There was more to LEF than the writing – the covers by Alexander Rodchenko are classic pieces of the artist’s output. Issue #3 from 1923 features a photo-collage – a plane with LEF written on the side dropping a pen (a stand in for a bomb) on what looks like a neanderthal holding an oversized arrow. It’s the kind of strange juxtaposition that would inform both Rodchenko’s comic propaganda and the later collage work of Bauhaus’ Laszlo Moholy-Nagy. The later Novy LEF covers often featured individual Rodchenko photographs – usually images of the urban landscape shot at oblique disorienting angles, the kind of photographs for which he would later become famous.

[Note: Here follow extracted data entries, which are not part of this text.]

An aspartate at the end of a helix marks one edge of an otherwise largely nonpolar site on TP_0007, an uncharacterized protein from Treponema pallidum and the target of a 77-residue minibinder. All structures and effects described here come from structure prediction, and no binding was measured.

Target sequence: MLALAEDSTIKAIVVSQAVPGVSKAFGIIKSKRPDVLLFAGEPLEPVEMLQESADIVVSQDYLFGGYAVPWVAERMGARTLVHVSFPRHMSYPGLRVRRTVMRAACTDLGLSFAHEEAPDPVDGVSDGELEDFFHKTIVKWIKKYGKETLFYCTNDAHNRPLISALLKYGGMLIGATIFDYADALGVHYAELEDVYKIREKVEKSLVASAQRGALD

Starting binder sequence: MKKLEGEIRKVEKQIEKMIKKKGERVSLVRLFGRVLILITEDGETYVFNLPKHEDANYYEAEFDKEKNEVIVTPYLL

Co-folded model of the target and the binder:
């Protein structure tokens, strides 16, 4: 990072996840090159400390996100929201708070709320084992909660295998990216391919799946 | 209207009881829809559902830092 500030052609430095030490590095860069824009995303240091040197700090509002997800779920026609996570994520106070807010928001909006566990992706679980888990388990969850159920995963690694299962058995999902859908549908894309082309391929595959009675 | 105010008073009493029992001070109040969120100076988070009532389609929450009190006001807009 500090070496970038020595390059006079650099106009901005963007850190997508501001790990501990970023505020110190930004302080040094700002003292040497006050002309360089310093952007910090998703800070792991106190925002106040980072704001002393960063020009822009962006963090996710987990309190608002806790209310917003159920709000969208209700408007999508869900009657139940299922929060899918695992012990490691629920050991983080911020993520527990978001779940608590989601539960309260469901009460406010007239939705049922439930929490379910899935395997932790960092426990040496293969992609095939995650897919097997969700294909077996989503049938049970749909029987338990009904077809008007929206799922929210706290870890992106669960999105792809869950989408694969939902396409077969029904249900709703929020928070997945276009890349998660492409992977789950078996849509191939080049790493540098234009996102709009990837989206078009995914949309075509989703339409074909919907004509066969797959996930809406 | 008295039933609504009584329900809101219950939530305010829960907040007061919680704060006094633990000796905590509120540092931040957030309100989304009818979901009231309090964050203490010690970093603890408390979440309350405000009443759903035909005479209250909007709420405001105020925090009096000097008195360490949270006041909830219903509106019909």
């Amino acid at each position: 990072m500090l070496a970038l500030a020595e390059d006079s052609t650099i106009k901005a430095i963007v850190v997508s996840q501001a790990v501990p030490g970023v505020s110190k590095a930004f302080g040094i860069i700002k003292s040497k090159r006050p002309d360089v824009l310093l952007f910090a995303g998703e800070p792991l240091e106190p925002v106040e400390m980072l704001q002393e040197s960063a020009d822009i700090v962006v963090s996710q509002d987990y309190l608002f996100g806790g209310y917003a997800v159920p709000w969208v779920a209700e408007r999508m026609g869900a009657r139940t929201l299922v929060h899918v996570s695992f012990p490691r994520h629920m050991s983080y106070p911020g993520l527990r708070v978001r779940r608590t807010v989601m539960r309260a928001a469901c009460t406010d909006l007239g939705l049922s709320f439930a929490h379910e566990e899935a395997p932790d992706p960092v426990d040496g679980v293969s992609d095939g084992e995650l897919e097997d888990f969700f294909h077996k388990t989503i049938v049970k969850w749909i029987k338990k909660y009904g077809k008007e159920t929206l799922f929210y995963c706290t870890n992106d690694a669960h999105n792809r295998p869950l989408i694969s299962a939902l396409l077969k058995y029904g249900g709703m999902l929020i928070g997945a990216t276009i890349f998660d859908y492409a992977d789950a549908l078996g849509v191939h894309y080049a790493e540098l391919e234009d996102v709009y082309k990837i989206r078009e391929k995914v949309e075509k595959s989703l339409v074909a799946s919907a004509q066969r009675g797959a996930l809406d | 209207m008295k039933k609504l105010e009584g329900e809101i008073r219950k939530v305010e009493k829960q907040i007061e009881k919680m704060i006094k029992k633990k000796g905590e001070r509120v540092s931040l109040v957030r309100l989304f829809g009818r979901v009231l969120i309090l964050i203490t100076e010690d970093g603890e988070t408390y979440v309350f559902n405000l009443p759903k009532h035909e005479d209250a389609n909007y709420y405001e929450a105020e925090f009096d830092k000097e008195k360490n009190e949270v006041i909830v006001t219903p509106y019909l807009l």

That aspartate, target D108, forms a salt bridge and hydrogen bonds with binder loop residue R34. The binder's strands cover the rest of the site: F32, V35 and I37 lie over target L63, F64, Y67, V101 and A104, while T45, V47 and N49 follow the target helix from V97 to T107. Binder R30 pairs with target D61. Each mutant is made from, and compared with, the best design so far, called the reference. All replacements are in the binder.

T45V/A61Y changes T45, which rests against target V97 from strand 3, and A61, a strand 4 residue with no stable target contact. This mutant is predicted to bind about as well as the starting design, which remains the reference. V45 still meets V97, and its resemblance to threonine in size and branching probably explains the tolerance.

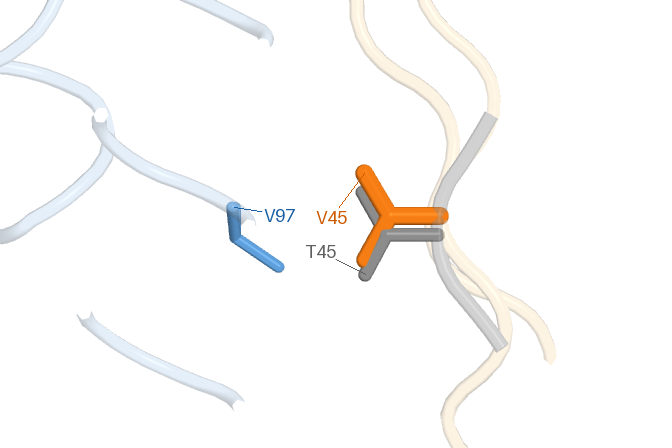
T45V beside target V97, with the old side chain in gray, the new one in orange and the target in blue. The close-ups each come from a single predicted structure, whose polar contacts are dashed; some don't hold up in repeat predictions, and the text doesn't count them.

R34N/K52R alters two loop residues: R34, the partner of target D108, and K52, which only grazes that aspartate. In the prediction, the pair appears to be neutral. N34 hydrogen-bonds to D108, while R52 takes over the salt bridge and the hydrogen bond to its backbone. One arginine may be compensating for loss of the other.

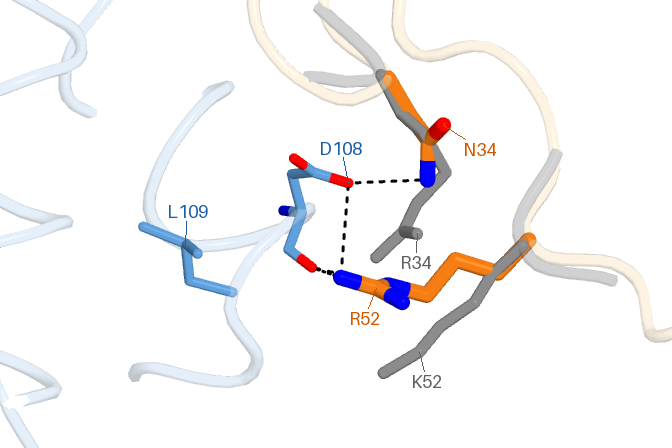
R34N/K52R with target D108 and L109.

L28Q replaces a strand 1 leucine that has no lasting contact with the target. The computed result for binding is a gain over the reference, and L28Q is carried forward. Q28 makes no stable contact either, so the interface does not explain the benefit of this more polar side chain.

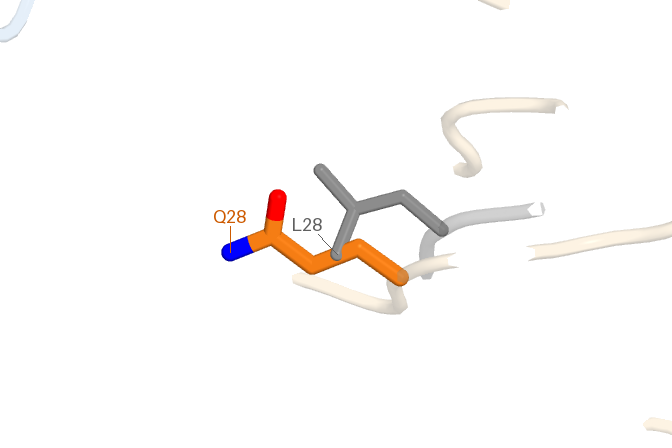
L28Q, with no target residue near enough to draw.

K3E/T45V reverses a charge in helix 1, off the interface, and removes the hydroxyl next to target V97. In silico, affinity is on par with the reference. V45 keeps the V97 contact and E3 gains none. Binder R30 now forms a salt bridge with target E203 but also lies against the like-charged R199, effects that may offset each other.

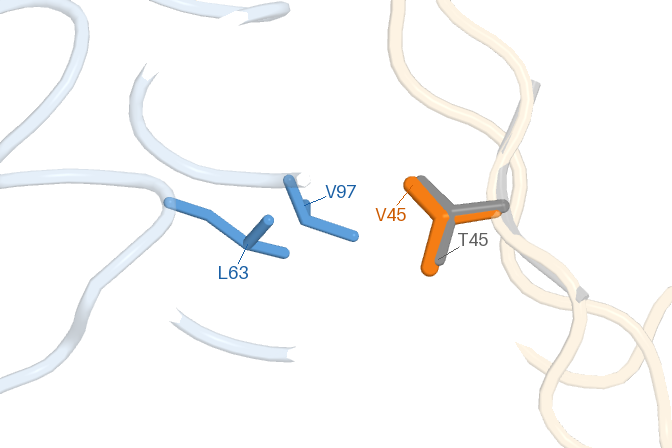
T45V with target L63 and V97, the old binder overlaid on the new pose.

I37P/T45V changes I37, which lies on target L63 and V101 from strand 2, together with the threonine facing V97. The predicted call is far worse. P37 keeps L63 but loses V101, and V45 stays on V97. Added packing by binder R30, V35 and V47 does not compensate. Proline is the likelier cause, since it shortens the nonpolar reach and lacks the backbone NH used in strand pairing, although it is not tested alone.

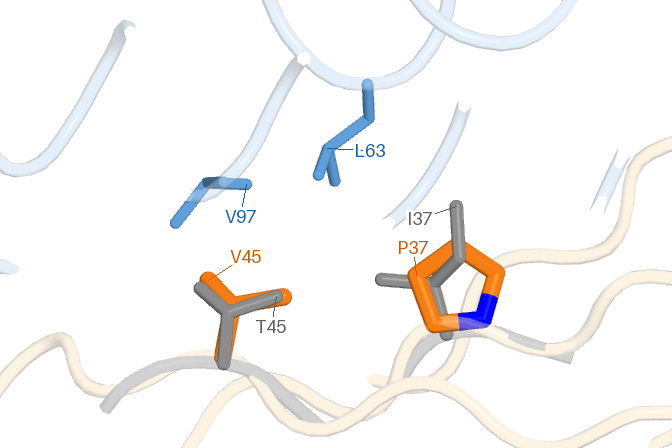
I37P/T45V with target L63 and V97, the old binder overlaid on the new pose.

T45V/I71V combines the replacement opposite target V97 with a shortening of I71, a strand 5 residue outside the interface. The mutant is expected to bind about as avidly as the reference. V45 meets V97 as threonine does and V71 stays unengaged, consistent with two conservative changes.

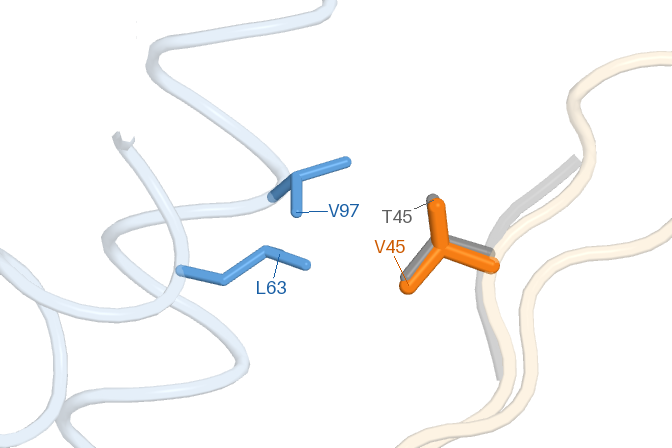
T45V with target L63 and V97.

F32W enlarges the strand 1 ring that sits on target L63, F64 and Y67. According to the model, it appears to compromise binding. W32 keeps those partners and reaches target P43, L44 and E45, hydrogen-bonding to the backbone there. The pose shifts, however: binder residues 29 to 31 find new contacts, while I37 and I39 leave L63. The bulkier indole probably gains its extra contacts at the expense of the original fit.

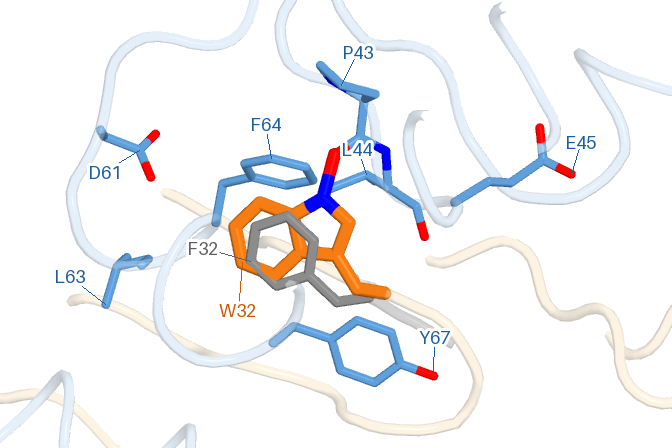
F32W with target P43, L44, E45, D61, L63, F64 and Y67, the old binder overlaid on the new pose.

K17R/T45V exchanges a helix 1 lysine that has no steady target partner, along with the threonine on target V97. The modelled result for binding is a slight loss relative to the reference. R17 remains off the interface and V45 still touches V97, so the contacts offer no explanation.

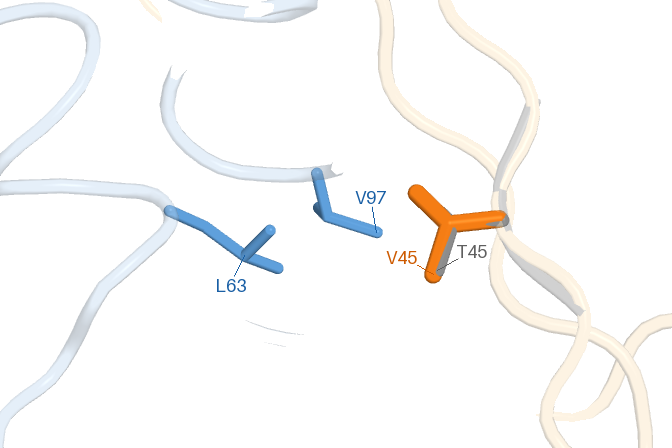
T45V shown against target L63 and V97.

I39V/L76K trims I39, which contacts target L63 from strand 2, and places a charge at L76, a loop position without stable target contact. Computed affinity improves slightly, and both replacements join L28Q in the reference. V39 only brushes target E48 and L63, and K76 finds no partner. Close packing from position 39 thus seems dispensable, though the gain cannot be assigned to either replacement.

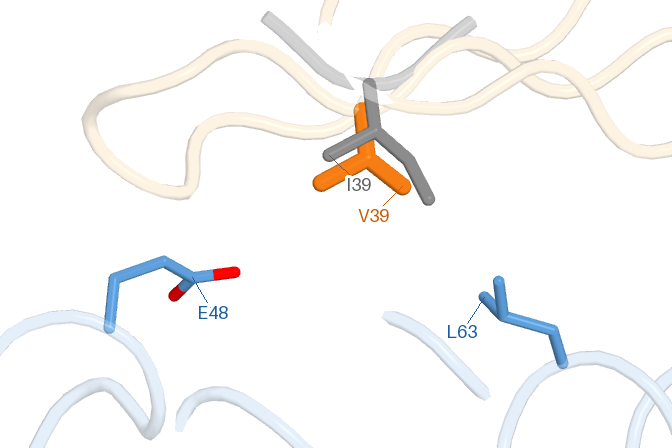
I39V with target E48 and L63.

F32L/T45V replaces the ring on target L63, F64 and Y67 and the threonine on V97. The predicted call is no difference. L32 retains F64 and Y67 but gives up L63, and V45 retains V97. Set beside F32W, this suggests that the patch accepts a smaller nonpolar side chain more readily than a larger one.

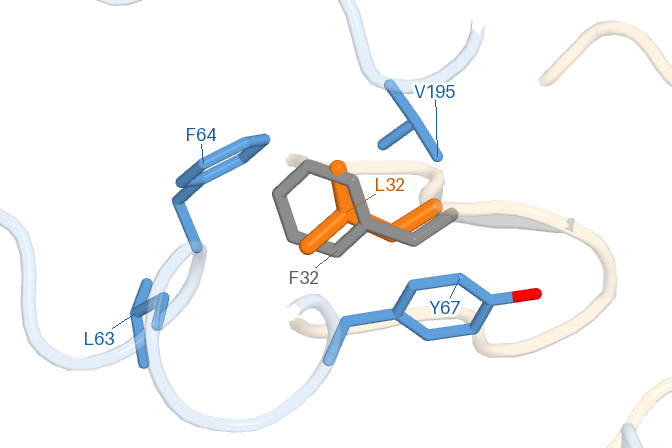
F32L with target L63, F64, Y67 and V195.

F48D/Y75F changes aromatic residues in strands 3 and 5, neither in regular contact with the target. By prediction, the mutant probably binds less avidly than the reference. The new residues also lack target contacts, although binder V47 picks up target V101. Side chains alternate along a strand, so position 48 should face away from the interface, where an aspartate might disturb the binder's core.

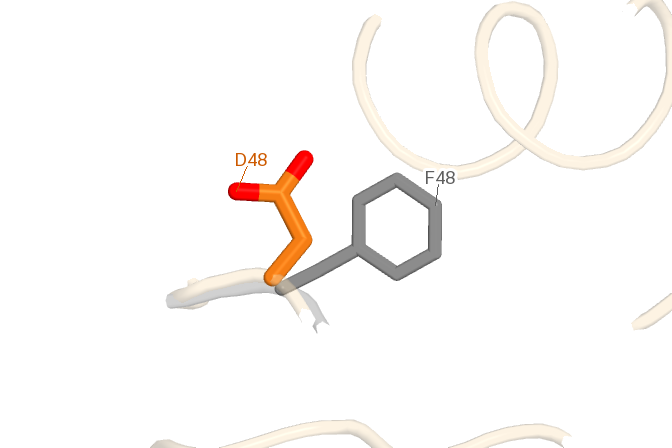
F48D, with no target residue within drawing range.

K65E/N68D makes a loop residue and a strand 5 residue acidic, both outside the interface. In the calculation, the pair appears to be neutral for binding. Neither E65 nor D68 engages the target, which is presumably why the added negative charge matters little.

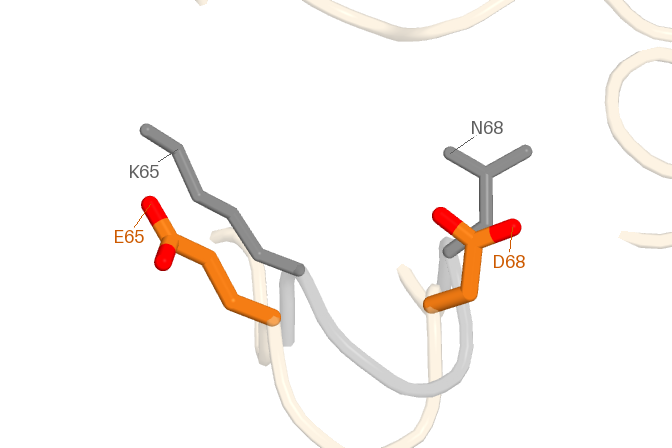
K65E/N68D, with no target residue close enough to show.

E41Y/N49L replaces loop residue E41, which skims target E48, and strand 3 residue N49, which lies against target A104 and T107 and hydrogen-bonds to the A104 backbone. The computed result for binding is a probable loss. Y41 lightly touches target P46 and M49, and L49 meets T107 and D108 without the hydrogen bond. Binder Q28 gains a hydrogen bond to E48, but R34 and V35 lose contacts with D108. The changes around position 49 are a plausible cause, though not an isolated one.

In chapter 4 of Leon Trotsky’s “Literature and Revolution” he tackles the issue of Futurism – an aesthetic movement to which a number of LEF contributors belonged (Russian Futurism differed from Italian Futurism in its rejection of all authority whatsoever – they famously heckled even Marinetti upon his visit to Russia. Even though its proponents would become propagandists for the Soviet state, they held an uneasy relationship to bureaucracy). Naturally, he writes about LEF. His words are critical, but there’s some admiration as well. Among his chief complaints is that LEF was simply ahead of its time – that instead of using art as a mirror and a hammer with which to shape the future, they smashed the mirror and attempted to drag the reticent world into the future, ready or not. And indeed, they were ahead of their time, but not because they were moving too quickly, but because, like all artists who engender this complaint, they were positively of the moment – the world was simply too slow.